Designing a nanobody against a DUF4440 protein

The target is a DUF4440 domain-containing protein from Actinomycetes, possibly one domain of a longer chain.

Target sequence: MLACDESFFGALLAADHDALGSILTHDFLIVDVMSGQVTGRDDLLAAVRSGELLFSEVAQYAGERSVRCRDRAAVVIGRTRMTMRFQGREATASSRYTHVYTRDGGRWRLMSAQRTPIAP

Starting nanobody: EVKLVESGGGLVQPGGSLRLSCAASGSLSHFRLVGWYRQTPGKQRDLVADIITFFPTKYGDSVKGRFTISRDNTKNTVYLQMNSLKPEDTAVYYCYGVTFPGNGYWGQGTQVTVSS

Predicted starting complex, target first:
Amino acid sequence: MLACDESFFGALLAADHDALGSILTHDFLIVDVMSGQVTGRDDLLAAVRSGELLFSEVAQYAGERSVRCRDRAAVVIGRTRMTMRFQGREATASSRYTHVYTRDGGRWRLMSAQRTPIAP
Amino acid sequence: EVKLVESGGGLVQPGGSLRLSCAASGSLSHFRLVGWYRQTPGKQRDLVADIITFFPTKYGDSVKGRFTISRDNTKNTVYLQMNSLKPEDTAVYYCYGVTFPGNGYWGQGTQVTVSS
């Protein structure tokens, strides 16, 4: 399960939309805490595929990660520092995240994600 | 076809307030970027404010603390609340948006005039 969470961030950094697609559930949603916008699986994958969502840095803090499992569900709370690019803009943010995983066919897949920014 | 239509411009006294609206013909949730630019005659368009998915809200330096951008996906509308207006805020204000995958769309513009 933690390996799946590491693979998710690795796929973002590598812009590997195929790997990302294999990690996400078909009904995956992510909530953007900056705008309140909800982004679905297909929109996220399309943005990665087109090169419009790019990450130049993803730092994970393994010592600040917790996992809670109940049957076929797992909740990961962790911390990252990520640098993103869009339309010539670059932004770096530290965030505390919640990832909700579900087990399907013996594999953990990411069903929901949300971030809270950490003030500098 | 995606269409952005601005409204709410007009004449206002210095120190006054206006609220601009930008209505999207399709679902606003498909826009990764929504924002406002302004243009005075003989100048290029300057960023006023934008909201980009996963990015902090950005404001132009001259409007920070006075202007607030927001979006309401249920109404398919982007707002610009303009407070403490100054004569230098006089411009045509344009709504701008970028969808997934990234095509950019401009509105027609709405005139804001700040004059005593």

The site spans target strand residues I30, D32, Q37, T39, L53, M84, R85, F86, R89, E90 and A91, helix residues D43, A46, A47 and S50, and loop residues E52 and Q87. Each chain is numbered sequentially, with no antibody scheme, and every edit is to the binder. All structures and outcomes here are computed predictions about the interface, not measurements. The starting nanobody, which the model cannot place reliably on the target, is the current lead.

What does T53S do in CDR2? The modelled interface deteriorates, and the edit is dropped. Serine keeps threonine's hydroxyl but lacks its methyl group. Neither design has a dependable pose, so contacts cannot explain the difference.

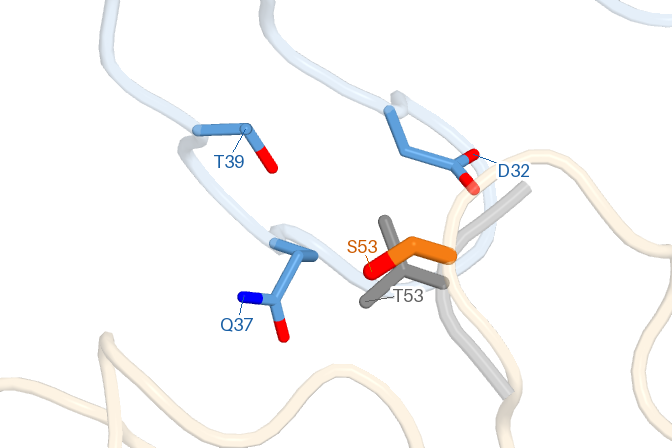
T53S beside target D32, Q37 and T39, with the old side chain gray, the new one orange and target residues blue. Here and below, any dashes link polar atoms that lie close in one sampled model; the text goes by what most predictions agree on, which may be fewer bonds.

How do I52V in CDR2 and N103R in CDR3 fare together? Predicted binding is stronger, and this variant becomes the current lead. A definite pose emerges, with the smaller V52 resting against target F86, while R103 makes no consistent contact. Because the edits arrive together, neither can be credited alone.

::::

**EXERCISE GOAL**
Pull out every line above that holds the word "residues".

**COMPLETED TASK**
The site spans target strand residues I30, D32, Q37, T39, L53, M84, R85, F86, R89, E90 and A91, helix residues D43, A46, A47 and S50, and loop residues E52 and Q87. Each chain is numbered sequentially, with no antibody scheme, and every edit is to the binder. All structures and outcomes here are computed predictions about the interface, not measurements. The starting nanobody, which the model cannot place reliably on the target, is the current lead.
T53S beside target D32, Q37 and T39, with the old side chain gray, the new one orange and target residues blue. Here and below, any dashes link polar atoms that lie close in one sampled model; the text goes by what most predictions agree on, which may be fewer bonds.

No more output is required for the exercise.